Data excerpts:

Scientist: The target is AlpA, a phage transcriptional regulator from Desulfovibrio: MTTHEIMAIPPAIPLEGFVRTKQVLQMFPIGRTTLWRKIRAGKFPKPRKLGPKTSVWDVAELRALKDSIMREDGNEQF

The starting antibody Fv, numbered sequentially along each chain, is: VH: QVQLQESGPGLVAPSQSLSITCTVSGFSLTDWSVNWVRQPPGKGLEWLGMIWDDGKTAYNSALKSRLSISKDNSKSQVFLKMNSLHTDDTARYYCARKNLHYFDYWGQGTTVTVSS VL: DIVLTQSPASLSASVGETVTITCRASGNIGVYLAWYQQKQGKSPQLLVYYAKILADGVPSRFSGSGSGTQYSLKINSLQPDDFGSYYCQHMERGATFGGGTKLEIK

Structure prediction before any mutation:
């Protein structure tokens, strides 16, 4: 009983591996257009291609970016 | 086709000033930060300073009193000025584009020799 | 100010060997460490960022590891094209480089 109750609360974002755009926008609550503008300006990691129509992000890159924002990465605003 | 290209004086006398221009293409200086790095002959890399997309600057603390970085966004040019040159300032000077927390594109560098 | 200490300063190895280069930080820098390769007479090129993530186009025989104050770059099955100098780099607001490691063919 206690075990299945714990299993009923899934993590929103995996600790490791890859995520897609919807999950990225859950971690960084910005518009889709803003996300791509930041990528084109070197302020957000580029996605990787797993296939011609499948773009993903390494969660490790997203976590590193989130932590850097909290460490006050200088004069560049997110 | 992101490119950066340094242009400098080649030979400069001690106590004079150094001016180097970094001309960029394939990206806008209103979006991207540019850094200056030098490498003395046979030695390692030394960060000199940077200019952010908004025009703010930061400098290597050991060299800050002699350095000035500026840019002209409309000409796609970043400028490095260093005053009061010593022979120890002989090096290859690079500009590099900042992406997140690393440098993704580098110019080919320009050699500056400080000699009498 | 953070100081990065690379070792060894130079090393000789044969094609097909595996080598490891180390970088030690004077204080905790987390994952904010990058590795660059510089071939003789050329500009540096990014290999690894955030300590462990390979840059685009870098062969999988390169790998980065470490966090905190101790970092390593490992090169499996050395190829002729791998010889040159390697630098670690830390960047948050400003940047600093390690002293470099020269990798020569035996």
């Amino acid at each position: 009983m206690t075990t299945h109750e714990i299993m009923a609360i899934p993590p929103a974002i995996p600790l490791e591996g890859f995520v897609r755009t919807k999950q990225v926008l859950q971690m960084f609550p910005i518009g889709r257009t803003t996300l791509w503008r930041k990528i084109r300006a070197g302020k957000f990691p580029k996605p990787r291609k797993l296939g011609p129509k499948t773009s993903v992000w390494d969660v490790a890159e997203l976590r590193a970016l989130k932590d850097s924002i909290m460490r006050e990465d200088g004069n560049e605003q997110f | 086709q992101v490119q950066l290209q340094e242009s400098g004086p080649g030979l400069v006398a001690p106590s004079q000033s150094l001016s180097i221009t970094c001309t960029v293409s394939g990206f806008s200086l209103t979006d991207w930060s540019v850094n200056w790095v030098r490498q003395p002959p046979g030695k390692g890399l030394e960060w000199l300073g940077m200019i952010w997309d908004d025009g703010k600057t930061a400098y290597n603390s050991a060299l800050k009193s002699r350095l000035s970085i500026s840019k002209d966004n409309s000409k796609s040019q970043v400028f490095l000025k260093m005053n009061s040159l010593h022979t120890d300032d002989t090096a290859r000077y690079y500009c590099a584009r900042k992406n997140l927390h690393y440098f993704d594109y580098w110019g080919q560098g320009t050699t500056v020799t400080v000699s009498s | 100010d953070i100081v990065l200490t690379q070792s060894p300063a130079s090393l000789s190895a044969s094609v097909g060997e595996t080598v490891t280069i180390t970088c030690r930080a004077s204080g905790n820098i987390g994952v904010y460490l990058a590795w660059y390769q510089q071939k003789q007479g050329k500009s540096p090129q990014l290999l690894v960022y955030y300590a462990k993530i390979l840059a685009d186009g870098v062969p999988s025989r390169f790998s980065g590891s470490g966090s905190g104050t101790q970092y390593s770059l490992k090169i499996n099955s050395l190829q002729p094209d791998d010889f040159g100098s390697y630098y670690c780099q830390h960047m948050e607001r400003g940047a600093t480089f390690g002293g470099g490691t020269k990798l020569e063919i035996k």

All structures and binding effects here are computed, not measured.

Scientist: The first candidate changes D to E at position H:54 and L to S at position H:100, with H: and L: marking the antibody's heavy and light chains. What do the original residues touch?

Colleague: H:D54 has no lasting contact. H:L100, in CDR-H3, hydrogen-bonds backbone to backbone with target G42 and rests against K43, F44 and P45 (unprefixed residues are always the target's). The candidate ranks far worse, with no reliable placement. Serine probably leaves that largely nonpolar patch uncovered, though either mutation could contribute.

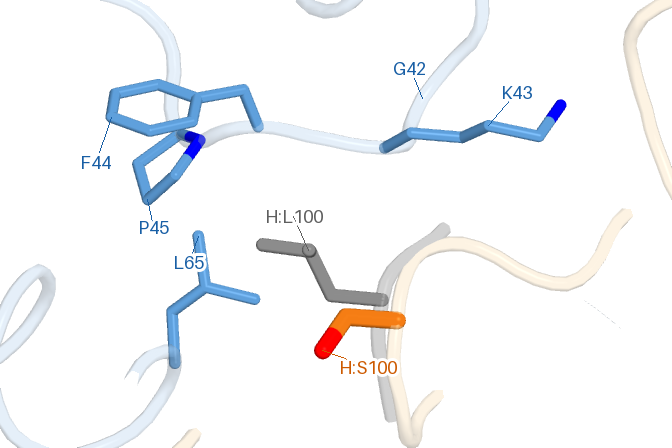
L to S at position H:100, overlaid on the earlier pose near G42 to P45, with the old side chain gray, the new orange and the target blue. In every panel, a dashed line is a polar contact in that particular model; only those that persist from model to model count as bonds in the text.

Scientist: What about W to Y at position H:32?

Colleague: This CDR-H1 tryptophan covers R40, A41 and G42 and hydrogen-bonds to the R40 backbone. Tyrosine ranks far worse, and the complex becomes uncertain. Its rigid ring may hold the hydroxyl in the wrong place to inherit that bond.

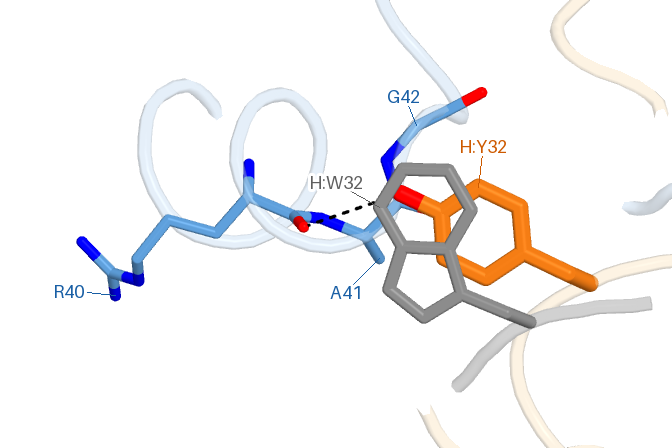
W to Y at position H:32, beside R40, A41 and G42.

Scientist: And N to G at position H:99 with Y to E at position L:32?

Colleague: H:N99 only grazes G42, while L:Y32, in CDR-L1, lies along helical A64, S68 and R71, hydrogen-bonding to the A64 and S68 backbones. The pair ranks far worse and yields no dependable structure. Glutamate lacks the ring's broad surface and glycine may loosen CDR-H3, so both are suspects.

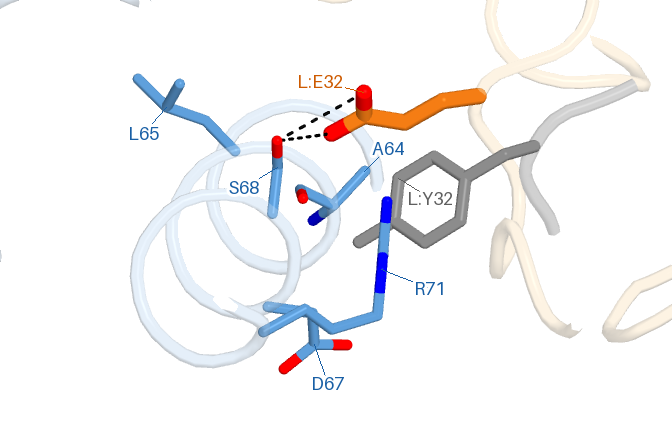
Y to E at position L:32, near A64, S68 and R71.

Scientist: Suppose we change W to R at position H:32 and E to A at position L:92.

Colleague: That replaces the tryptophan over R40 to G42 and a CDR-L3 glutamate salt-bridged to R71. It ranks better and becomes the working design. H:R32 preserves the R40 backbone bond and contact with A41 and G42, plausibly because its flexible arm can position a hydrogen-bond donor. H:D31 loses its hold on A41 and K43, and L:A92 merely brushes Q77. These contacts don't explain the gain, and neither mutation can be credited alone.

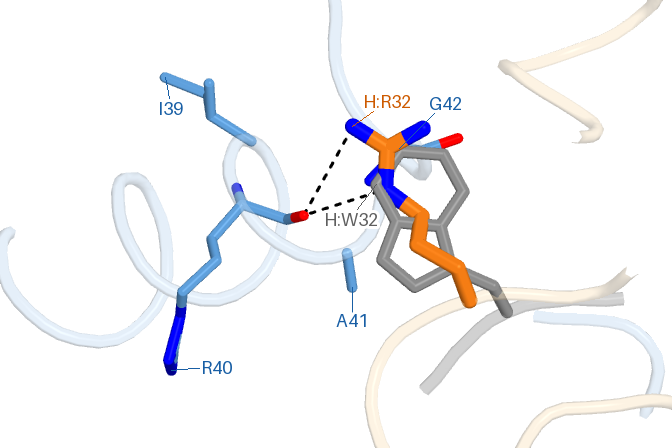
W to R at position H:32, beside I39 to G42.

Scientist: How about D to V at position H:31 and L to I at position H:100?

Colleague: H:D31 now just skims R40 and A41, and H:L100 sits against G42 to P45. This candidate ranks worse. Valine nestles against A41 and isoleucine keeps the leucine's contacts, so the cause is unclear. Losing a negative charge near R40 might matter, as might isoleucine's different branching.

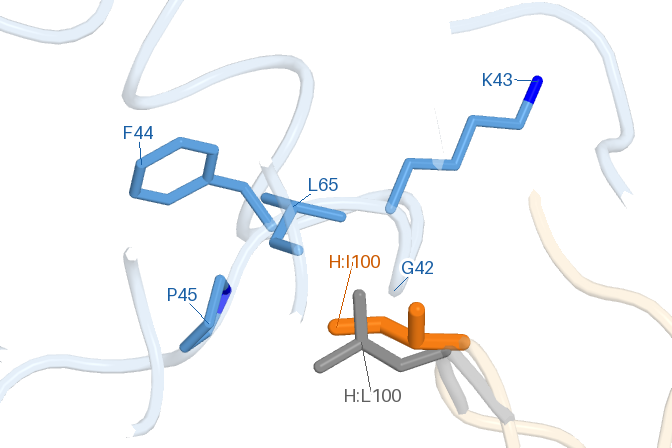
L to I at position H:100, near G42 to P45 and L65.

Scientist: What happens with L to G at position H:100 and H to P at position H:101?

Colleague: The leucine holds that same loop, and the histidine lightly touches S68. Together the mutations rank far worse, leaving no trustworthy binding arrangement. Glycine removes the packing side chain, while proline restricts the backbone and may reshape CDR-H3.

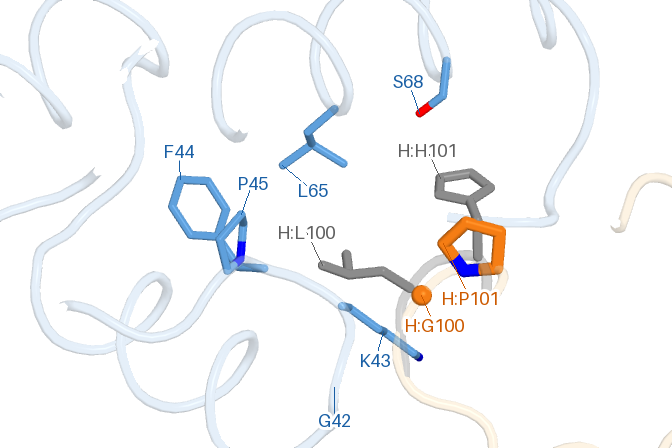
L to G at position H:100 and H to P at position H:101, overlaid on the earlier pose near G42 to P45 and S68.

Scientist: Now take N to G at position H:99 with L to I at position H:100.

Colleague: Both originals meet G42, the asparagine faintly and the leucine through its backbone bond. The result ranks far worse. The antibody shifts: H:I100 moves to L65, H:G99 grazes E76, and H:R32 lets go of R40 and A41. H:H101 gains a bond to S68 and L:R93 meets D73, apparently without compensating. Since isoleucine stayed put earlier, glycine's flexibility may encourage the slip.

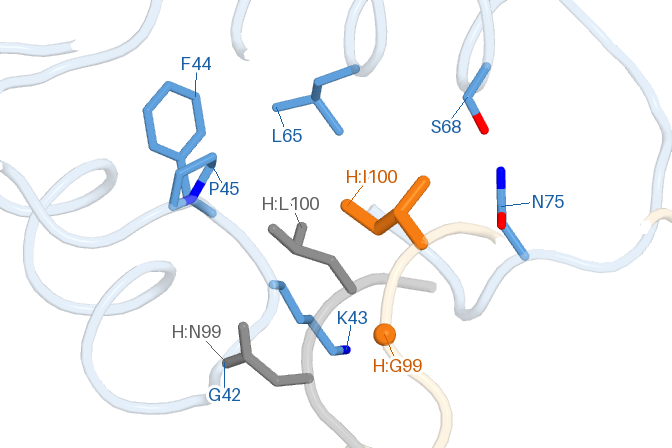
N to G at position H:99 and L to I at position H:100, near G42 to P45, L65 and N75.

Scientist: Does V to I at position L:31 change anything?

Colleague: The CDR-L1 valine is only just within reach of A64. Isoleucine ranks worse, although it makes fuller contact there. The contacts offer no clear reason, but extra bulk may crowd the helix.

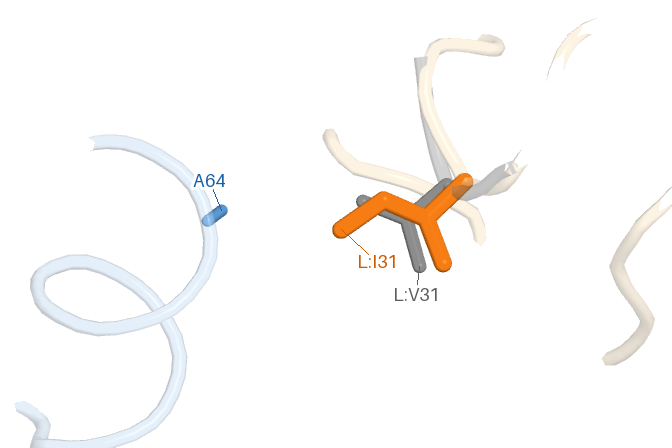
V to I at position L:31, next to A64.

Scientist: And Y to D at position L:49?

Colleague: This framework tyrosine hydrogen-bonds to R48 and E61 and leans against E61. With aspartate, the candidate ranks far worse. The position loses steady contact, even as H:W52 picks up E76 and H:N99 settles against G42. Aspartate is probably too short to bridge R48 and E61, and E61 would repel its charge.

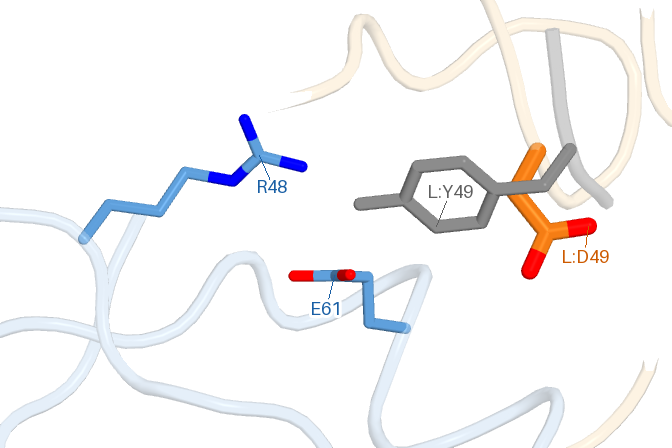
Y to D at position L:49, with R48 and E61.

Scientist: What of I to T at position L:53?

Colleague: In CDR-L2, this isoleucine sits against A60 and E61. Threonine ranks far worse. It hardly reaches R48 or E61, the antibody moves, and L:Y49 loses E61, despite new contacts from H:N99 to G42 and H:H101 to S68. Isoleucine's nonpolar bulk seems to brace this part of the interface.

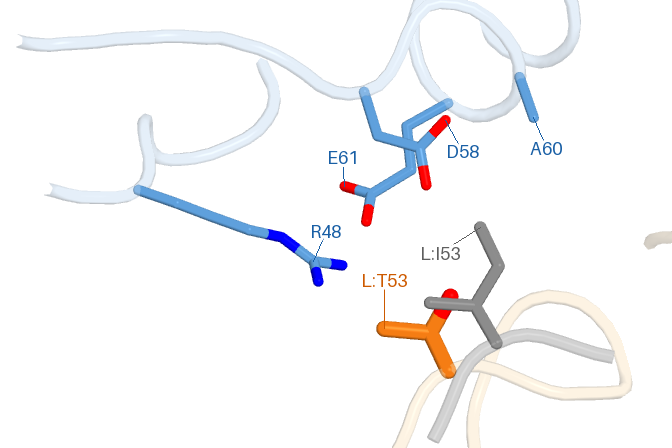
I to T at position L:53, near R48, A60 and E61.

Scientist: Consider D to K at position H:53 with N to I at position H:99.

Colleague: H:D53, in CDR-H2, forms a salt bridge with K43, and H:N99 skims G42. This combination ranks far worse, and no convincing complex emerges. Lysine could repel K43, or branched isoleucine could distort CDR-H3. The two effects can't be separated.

What is needed: All lines in the listing above from the line containing "All structures and" to the line containing "Colleague: H:D54 has", inclusive, should be retyped exactly; no other lines should appear.

Problem solution:
All structures and binding effects here are computed, not measured.

Scientist: The first candidate changes D to E at position H:54 and L to S at position H:100, with H: and L: marking the antibody's heavy and light chains. What do the original residues touch?

Colleague: H:D54 has no lasting contact. H:L100, in CDR-H3, hydrogen-bonds backbone to backbone with target G42 and rests against K43, F44 and P45 (unprefixed residues are always the target's). The candidate ranks far worse, with no reliable placement. Serine probably leaves that largely nonpolar patch uncovered, though either mutation could contribute.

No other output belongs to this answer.